- TASK INSTRUCTIONS -
Determine how many lines of the listing below hold the string "arginine", then state that number alone.

*** EXTRACTED RECORDS Section Begins ***

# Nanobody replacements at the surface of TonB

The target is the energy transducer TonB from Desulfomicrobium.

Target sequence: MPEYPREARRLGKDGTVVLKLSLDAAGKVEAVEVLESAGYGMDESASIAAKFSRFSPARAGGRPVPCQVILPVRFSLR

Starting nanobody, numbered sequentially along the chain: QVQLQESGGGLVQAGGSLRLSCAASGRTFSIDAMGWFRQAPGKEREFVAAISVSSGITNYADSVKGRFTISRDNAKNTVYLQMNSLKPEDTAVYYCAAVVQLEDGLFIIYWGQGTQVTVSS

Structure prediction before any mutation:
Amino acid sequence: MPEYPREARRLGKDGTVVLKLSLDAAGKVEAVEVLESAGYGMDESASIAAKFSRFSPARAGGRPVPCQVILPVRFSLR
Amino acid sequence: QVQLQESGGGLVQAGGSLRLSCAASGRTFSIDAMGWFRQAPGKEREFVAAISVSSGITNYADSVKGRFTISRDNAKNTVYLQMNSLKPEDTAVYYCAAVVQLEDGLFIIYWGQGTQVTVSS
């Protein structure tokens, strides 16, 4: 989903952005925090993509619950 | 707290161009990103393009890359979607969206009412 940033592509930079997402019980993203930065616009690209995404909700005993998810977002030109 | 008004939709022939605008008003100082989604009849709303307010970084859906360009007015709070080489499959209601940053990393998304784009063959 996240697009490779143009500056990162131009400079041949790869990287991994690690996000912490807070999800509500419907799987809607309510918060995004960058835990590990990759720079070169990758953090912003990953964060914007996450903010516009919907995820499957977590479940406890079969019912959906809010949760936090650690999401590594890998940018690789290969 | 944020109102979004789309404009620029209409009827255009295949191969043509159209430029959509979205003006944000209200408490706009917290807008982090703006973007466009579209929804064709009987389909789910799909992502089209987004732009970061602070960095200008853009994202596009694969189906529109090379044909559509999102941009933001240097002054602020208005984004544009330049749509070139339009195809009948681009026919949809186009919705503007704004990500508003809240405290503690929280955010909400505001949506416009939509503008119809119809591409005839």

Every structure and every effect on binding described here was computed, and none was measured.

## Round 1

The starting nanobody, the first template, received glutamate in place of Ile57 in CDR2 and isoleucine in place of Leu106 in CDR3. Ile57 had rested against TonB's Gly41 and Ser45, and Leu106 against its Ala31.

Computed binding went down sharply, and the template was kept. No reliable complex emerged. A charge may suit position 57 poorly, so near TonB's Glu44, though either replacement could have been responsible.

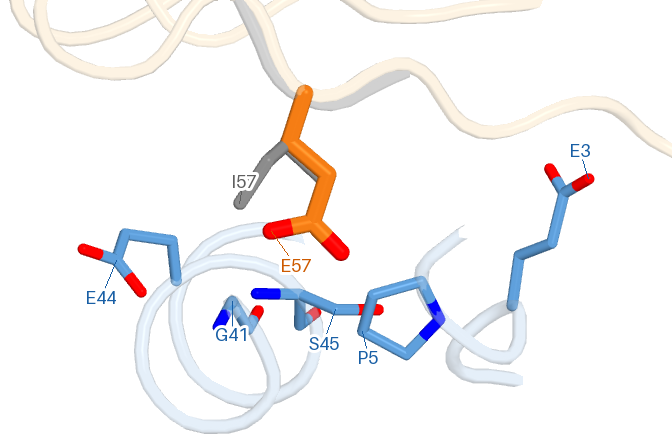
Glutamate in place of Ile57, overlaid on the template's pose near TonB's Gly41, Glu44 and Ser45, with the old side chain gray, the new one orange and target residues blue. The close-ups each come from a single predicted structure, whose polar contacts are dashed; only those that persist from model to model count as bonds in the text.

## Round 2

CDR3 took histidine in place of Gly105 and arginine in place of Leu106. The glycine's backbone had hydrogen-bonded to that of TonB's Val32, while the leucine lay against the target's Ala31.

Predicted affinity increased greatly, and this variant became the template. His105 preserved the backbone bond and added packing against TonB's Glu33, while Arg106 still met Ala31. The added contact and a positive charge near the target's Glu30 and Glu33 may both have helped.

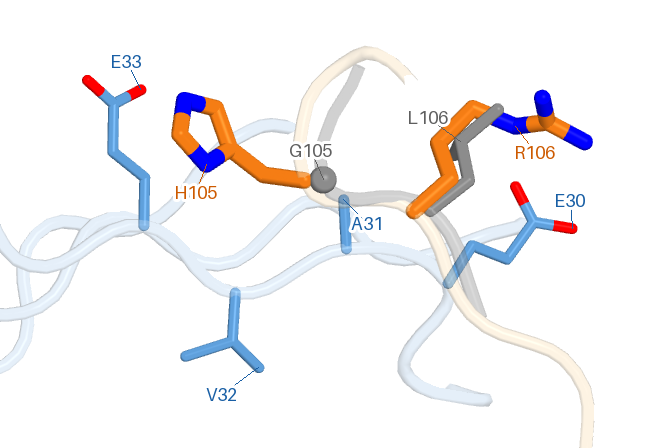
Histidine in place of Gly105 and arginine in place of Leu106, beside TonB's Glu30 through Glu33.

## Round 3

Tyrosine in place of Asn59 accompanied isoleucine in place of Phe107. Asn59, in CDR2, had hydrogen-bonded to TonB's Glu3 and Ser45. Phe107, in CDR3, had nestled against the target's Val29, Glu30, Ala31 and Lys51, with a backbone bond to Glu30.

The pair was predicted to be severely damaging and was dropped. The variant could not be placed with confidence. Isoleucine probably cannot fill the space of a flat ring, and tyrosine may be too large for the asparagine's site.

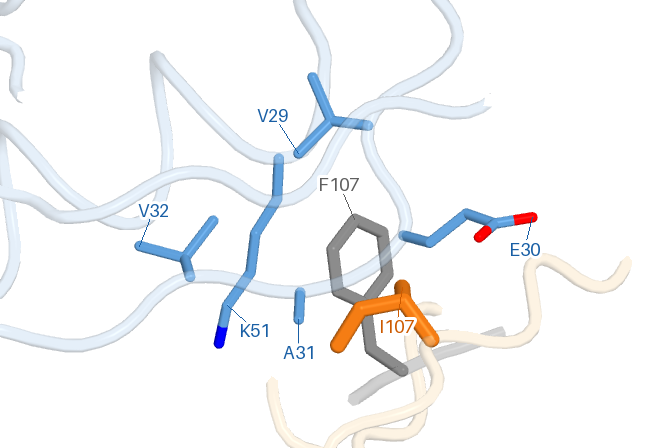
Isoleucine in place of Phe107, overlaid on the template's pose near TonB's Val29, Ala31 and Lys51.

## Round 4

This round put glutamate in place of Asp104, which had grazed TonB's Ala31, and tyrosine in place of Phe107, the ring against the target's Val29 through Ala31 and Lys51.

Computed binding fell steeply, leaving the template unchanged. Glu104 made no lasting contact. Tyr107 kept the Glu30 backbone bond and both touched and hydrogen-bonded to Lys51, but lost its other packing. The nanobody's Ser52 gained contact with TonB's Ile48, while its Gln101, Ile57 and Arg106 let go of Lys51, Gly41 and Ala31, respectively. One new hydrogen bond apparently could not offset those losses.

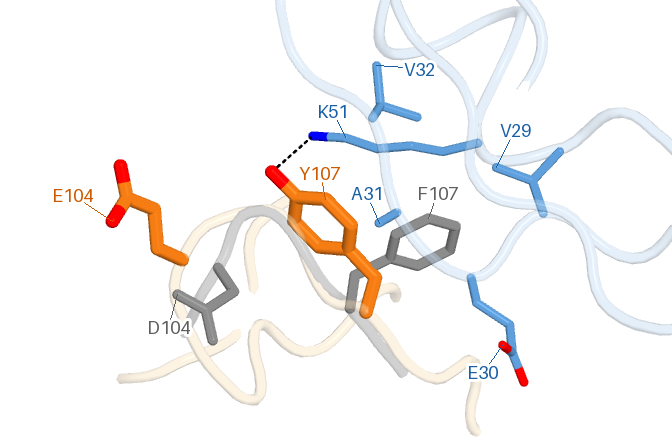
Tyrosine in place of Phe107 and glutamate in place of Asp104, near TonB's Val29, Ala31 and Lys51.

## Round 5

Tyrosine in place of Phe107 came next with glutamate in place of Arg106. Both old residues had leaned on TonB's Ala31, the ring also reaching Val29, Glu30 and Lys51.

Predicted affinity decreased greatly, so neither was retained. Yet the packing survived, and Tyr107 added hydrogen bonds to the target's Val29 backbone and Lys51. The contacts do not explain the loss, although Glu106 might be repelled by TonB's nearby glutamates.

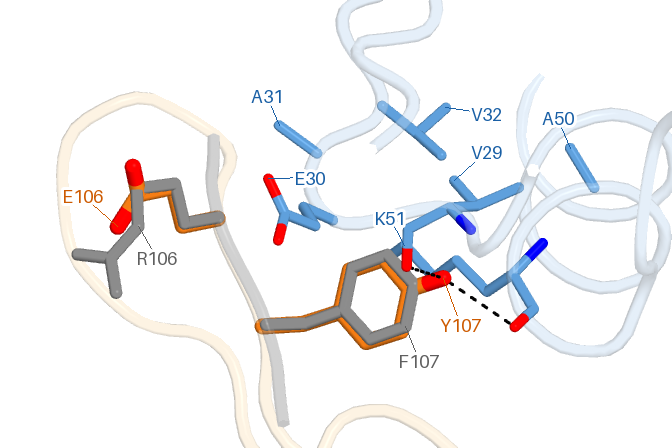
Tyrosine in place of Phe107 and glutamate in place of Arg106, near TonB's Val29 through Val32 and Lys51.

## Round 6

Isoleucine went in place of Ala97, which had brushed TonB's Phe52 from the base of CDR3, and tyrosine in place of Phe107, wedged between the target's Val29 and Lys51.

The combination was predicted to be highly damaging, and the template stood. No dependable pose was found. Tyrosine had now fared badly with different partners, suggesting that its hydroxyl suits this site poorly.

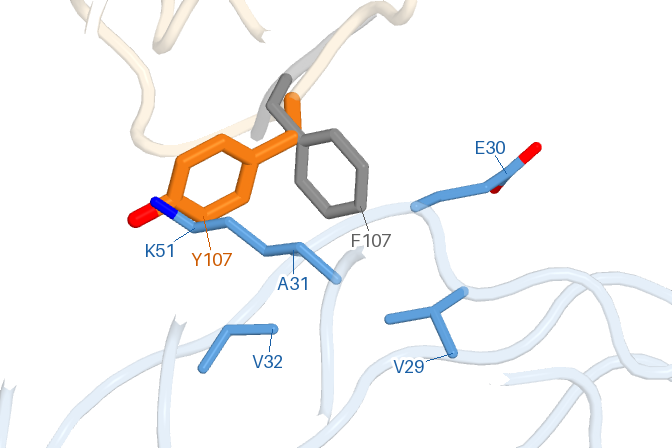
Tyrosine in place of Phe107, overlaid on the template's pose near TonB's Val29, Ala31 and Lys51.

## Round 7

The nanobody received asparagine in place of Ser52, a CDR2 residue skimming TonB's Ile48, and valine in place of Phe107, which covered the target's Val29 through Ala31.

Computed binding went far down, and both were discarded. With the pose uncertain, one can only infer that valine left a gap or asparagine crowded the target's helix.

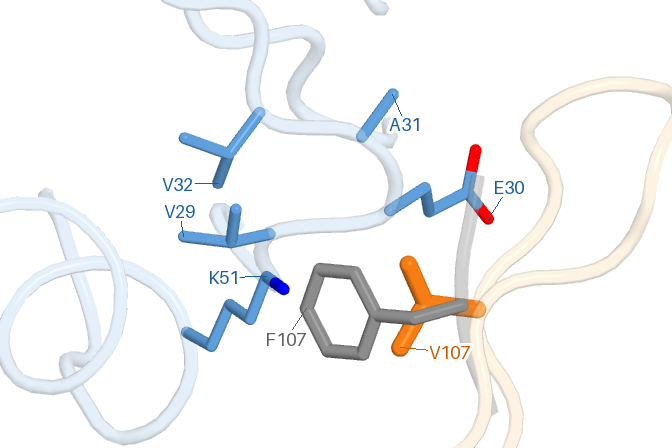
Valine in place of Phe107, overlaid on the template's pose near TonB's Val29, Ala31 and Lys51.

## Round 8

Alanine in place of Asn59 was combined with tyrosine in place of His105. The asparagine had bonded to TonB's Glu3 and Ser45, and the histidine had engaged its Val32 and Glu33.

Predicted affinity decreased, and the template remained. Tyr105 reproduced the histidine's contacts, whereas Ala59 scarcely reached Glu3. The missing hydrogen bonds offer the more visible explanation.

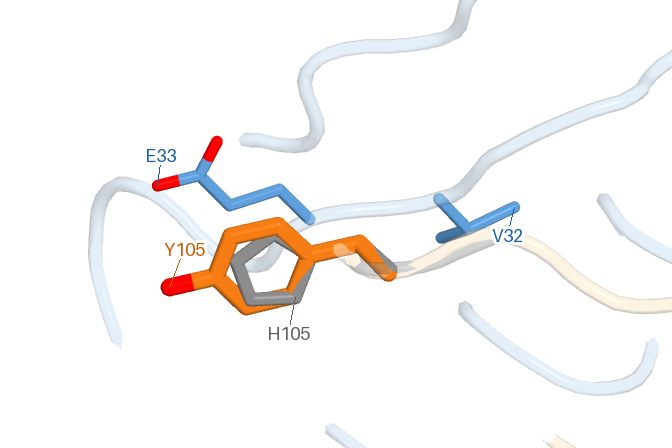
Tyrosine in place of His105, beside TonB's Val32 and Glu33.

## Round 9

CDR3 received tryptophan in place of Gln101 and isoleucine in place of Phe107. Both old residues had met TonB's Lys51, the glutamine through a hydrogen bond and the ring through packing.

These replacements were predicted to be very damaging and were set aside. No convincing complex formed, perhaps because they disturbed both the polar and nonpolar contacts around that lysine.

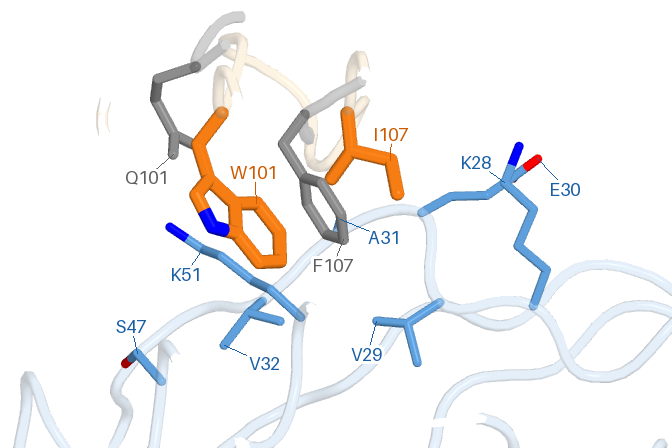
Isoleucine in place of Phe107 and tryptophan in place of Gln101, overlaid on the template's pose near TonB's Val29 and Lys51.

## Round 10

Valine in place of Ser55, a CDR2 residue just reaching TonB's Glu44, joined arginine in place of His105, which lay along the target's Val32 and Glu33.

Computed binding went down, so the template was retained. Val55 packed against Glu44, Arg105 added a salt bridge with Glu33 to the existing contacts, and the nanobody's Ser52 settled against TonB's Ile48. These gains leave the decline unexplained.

*** EXTRACTED RECORDS Section Ends ***

- TASK RESULT -
3